The other report4 in this issue concerns human Rad52. The authors show that joint molecule formation does not occur when human Rad51 is present at subsaturating amounts. But when ssDNA is preincubated with human Rad52, followed by the sequential addition of subsaturating amounts of human Rad51 and dsDNA, joint molecule formation proceeds efficiently. These observations support the idea that human Rad52 increases the cooperativity of human Rad51 binding to ssDNA, thereby converting discontinuous stretches of Rad51 on ssDNA into one functional contiguous filament.
These new results reveal an interesting parallel between eukaryotic and prokaryotic genetic recombination. Bacteriophage T4 also uses a mediator, the UvsY protein, to stimulate strand exchange by UvsX and the T4 ssDNA-binding protein (see Table 1)8. The requirement for a mediator, however, is not universal because the Escherichia coli RecA protein, the bacterial homologue of Rad51, does not need one. So even though strand-exchange proteins are structurally and functionally highly conserved, the details of their actions differ (see Table 1). Yeast and human Rad51, and T4 UvsX, have no clear preference for binding to ssDNA or dsDNA, whereas E. coli RecA strongly prefers ssDNA. This property can eliminate competition on two fronts — RecA can itself displace the E. coli ssDNA-binding protein without the help of a mediator, and can overcome the competition by dsDNA for filament formation.
The ramifications of the four papers1,2,3,4 go further, for S. cerevisiae contains a second RAD52 homologue, RAD59, which is required for Rad51-independent recombination between intra-chromosomal inverted repeats9. If RAD52 homologues also exist in other species, it would help explain the dramatically different effects of RAD52 mutations in S. cerevisiae, the fission yeast Schizosaccharomyces pombe and mouse cells. Although the efficiency of recombination is reduced by more than three orders of magnitude in the S. cerevisiae RAD52 mutant, it is only twofold lower in the corresponding S. pombe mutant10, and only slightly affected in mouse RAD52 knockout embryonic stem cells (T. Rijkers and A. Pastink, personal communication).
The explanation could be that some functions of S. cerevisiae Rad52 can also be assumed by Rad59 in S. pombe and mammals. Another possibility is that different Rad52 homologues act as mediators for different Rad51 homologues, for eukaryotes express multiple versions of RAD51. In S. cerevisiae, these variations on the Rad51 theme appear to assist Rad51-promoted strand exchange or to be involved in meiosis-specific processes (see Table 1). In mammals their functions are less clear. But, among other things11, they could be important at the filament ends, which might have different properties to those of the filament body; in this respect, their role would be somewhat analogous to that of the E. coli RecF and RecR proteins in post-replication repair12.
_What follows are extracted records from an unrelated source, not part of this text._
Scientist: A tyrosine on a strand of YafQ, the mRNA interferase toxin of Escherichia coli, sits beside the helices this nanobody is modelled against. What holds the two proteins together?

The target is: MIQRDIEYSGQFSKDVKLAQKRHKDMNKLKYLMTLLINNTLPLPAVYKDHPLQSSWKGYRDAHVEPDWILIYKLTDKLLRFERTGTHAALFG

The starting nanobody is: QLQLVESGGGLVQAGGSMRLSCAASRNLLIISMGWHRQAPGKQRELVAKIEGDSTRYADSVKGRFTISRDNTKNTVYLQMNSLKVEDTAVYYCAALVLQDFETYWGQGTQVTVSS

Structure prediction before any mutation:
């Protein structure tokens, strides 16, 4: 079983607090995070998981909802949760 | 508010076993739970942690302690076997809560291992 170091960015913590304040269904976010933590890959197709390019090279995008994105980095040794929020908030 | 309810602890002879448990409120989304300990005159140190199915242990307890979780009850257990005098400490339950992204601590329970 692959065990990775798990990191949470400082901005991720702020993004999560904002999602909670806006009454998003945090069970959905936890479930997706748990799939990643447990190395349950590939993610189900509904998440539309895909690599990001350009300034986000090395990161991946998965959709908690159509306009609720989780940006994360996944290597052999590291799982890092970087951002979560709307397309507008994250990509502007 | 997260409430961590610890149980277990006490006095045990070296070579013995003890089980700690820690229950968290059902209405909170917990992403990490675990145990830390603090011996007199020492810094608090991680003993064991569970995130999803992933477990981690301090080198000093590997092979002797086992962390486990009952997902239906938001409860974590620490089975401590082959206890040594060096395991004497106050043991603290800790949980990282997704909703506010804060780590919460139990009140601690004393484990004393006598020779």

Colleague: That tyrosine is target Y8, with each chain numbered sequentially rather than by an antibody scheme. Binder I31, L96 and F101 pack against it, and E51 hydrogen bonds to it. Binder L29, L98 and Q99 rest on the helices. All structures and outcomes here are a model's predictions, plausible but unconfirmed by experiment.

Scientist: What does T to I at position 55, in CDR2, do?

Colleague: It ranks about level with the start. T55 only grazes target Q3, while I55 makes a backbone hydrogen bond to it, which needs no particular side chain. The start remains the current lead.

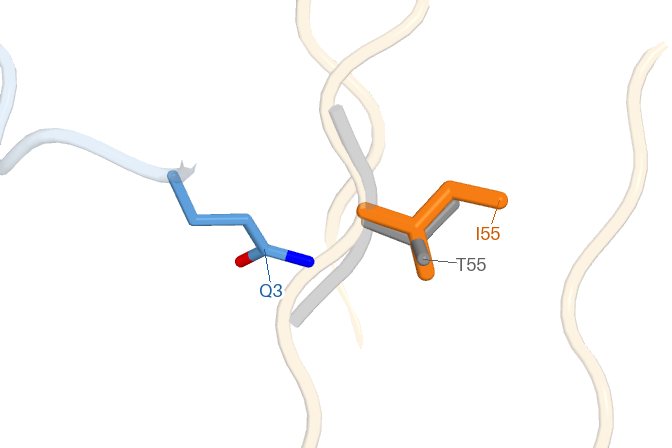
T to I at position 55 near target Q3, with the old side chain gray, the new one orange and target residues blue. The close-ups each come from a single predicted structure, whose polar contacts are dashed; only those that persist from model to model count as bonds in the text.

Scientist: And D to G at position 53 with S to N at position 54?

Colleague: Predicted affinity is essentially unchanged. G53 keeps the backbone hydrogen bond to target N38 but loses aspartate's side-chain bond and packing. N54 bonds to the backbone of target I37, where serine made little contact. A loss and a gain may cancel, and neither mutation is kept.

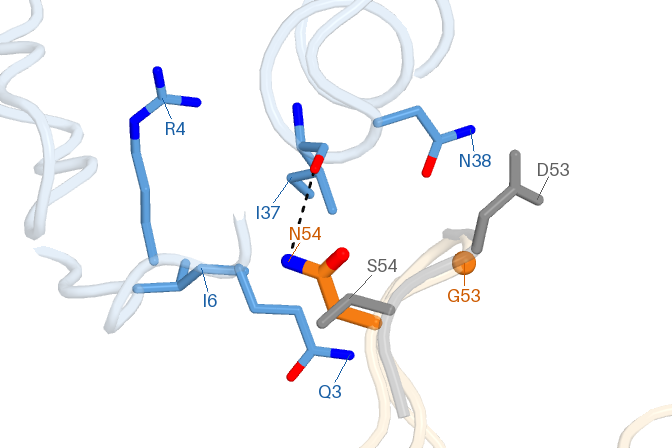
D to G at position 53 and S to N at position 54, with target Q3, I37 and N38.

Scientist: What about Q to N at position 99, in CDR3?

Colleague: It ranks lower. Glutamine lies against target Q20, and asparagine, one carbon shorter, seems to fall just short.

The new reports1,2,3,4 show that mediation by Rad52 is required during the critical, early steps in genetic recombination. But another question remains — because Rad51 binds with similar efficiencies to ssDNA and dsDNA, how is the inhibitory effect of dsDNA on filament formation overcome? The answer might lie in the requirement for additional protein factors. A candidate is Rad54, whose function is still unknown, but it interacts with Rad51 and genetically it is in the same epistasis group as Rad51 and Rad52. Moreover, there must be much more to come in the Rad52 story because it also features in Rad51-independent recombination.